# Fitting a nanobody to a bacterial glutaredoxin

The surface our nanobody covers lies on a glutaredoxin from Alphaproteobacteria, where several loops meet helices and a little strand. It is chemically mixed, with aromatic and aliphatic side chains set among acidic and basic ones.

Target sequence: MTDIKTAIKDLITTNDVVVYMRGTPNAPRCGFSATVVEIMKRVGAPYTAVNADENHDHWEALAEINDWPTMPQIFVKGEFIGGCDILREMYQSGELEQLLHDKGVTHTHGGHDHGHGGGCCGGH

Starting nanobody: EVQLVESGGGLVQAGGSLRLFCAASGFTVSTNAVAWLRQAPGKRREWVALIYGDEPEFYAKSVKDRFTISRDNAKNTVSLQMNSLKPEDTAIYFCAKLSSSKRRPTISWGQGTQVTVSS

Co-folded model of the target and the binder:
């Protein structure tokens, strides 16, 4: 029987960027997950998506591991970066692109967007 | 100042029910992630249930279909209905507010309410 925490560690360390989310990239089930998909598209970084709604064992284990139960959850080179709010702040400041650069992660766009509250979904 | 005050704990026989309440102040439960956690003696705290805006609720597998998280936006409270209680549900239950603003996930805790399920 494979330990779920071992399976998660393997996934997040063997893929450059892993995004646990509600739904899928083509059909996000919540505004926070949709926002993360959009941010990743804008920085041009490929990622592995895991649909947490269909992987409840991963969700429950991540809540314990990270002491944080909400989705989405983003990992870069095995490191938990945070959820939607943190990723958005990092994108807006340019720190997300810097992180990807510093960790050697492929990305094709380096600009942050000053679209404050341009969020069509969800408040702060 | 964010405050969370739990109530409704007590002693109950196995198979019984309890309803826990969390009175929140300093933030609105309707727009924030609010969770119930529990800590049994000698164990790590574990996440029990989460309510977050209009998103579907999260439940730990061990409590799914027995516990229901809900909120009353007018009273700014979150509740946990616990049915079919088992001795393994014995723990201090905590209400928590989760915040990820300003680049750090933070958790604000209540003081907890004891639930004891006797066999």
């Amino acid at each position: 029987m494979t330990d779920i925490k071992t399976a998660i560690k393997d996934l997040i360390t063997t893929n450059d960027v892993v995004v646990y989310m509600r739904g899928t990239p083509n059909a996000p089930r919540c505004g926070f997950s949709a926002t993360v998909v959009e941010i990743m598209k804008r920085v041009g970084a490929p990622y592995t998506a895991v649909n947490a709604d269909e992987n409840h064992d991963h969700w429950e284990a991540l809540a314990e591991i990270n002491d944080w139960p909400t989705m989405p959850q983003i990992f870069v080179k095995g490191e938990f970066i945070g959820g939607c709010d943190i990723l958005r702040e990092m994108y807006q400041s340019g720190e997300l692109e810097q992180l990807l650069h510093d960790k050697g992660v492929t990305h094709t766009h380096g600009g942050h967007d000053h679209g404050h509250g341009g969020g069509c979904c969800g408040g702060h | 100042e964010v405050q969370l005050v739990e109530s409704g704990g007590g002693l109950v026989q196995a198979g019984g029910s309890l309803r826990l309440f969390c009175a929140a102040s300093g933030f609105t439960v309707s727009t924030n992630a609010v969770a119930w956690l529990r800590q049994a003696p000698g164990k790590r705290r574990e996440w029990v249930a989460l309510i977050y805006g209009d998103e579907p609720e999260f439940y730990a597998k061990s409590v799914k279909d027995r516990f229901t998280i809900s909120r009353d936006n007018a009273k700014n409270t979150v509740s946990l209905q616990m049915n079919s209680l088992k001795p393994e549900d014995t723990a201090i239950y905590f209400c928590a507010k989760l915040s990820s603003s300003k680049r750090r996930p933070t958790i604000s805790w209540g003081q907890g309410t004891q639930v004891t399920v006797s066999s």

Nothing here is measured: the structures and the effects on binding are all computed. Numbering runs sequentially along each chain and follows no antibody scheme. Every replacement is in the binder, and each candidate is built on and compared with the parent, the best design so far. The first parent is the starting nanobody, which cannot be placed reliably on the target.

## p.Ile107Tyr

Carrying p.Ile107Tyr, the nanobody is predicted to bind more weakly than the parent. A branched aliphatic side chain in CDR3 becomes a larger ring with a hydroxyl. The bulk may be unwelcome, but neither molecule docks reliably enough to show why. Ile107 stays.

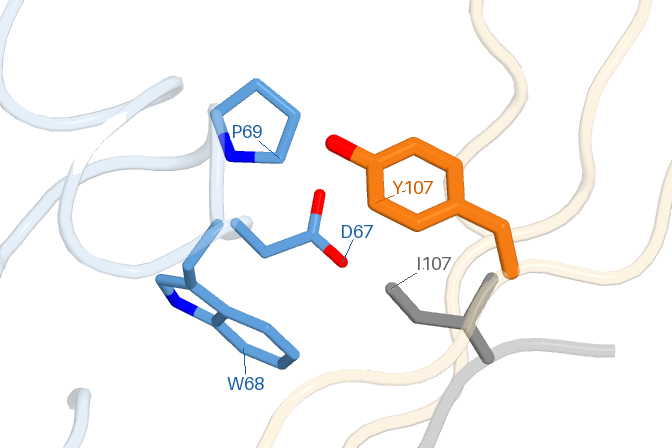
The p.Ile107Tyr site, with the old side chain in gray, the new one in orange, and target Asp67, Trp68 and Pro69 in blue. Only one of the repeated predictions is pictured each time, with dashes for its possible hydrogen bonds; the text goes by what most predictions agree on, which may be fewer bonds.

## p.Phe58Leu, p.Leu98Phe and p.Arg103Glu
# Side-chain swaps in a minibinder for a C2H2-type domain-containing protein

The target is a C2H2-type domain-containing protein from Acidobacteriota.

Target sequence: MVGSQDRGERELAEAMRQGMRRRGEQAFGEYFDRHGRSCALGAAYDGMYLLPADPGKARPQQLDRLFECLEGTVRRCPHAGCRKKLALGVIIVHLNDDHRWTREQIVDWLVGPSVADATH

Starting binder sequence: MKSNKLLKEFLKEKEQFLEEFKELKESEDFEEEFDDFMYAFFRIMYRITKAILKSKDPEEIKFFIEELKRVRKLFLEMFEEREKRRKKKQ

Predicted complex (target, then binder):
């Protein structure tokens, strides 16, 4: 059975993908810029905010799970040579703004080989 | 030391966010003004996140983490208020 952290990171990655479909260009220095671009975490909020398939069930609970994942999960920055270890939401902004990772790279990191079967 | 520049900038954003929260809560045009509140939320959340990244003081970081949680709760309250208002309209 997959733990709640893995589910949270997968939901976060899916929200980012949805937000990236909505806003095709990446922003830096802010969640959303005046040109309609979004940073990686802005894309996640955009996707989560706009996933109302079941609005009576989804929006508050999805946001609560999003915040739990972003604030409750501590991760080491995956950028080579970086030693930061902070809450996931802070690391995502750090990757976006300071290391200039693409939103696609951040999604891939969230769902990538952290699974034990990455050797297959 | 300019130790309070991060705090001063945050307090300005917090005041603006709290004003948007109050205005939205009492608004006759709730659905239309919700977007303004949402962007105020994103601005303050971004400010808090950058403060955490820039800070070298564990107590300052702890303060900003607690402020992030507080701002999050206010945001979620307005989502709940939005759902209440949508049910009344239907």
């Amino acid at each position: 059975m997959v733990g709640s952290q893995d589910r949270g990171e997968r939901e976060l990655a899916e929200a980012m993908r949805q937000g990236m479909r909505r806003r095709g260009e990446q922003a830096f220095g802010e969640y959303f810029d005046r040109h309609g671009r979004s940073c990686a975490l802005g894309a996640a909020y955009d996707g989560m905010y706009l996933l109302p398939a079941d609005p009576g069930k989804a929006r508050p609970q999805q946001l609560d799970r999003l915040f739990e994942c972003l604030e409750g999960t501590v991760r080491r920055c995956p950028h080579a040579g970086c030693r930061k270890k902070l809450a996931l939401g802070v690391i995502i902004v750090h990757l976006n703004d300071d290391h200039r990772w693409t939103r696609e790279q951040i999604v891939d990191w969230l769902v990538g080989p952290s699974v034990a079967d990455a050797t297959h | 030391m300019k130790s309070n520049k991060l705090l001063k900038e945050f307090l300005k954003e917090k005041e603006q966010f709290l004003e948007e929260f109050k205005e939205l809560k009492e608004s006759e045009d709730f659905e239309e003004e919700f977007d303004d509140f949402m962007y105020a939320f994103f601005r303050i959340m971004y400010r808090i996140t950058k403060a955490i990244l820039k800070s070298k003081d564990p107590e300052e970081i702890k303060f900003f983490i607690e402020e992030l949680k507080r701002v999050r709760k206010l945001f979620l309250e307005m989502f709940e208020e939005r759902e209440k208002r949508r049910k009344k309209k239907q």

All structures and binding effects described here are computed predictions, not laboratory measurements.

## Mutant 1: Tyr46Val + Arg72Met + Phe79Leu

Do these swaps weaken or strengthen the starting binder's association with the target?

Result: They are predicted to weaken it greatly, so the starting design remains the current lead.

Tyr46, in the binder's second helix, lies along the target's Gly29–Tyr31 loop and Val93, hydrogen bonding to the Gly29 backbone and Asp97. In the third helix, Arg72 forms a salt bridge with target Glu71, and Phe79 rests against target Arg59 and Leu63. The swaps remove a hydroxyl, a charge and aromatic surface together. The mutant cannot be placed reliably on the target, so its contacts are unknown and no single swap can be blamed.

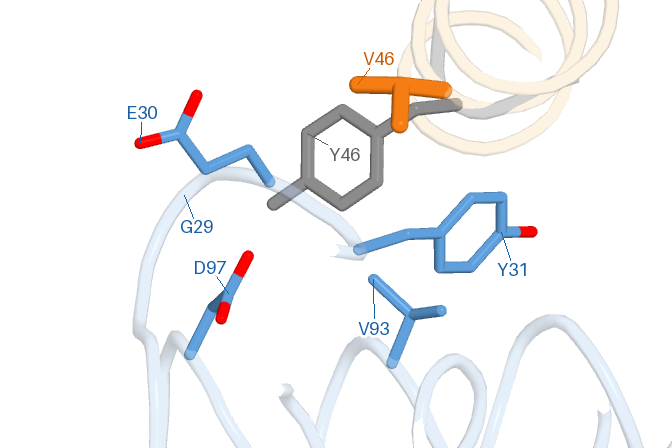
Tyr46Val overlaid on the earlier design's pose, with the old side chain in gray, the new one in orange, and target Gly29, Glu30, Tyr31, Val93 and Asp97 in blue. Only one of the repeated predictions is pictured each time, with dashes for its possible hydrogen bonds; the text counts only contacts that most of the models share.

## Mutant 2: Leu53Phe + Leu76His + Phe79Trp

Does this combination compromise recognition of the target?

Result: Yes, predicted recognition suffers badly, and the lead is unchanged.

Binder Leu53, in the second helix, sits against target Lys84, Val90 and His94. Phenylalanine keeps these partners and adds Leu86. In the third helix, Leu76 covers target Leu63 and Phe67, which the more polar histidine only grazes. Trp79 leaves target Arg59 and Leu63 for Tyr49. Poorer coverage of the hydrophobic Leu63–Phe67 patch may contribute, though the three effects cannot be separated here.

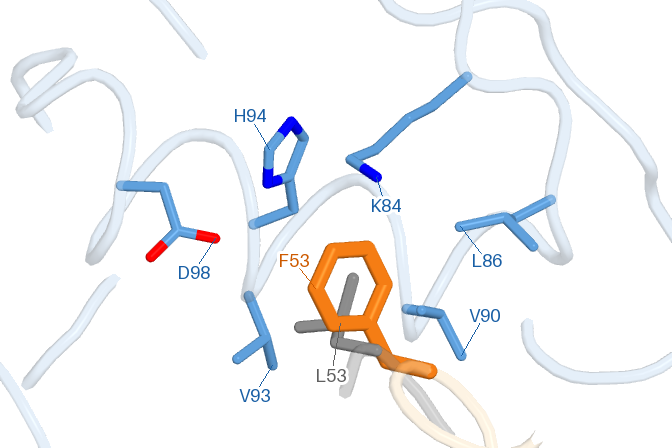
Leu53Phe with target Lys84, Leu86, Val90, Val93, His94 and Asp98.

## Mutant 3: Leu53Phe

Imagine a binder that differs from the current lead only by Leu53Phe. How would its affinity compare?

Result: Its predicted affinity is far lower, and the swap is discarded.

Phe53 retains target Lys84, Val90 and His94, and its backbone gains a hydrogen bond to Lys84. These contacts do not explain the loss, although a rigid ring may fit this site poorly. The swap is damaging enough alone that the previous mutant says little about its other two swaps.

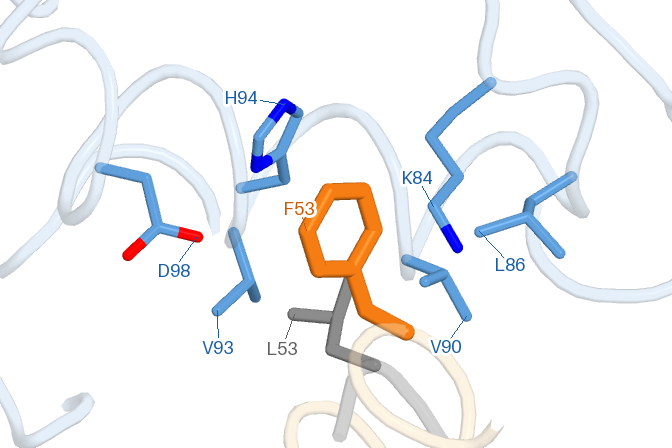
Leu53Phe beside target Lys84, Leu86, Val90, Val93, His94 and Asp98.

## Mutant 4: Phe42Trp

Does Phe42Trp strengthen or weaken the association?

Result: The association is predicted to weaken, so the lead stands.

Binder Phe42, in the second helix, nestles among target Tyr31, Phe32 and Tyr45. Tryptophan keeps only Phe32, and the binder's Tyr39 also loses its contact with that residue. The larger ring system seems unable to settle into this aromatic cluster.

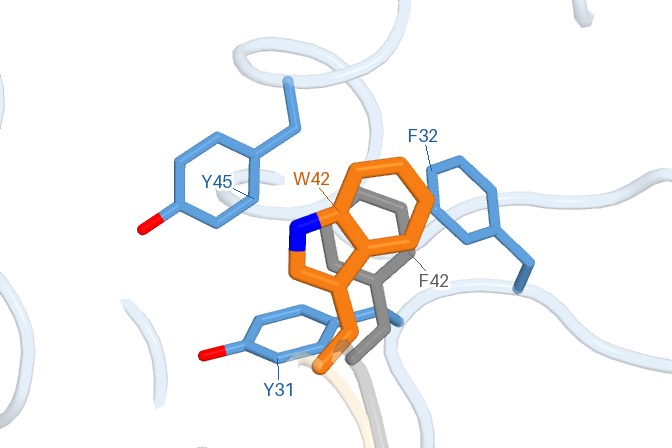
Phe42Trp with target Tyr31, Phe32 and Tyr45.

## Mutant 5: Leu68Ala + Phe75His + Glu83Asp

TASK BRIEF: Looking at the data above, write out exactly the lines that start at the one containing "Leu53Phe beside target" and end at the one containing "Binder Phe42, in"; include both and nothing beyond.

TASK RESPONSE:
Leu53Phe beside target Lys84, Leu86, Val90, Val93, His94 and Asp98.

## Mutant 4: Phe42Trp

Does Phe42Trp strengthen or weaken the association?

Result: The association is predicted to weaken, so the lead stands.

Binder Phe42, in the second helix, nestles among target Tyr31, Phe32 and Tyr45. Tryptophan keeps only Phe32, and the binder's Tyr39 also loses its contact with that residue. The larger ring system seems unable to settle into this aromatic cluster.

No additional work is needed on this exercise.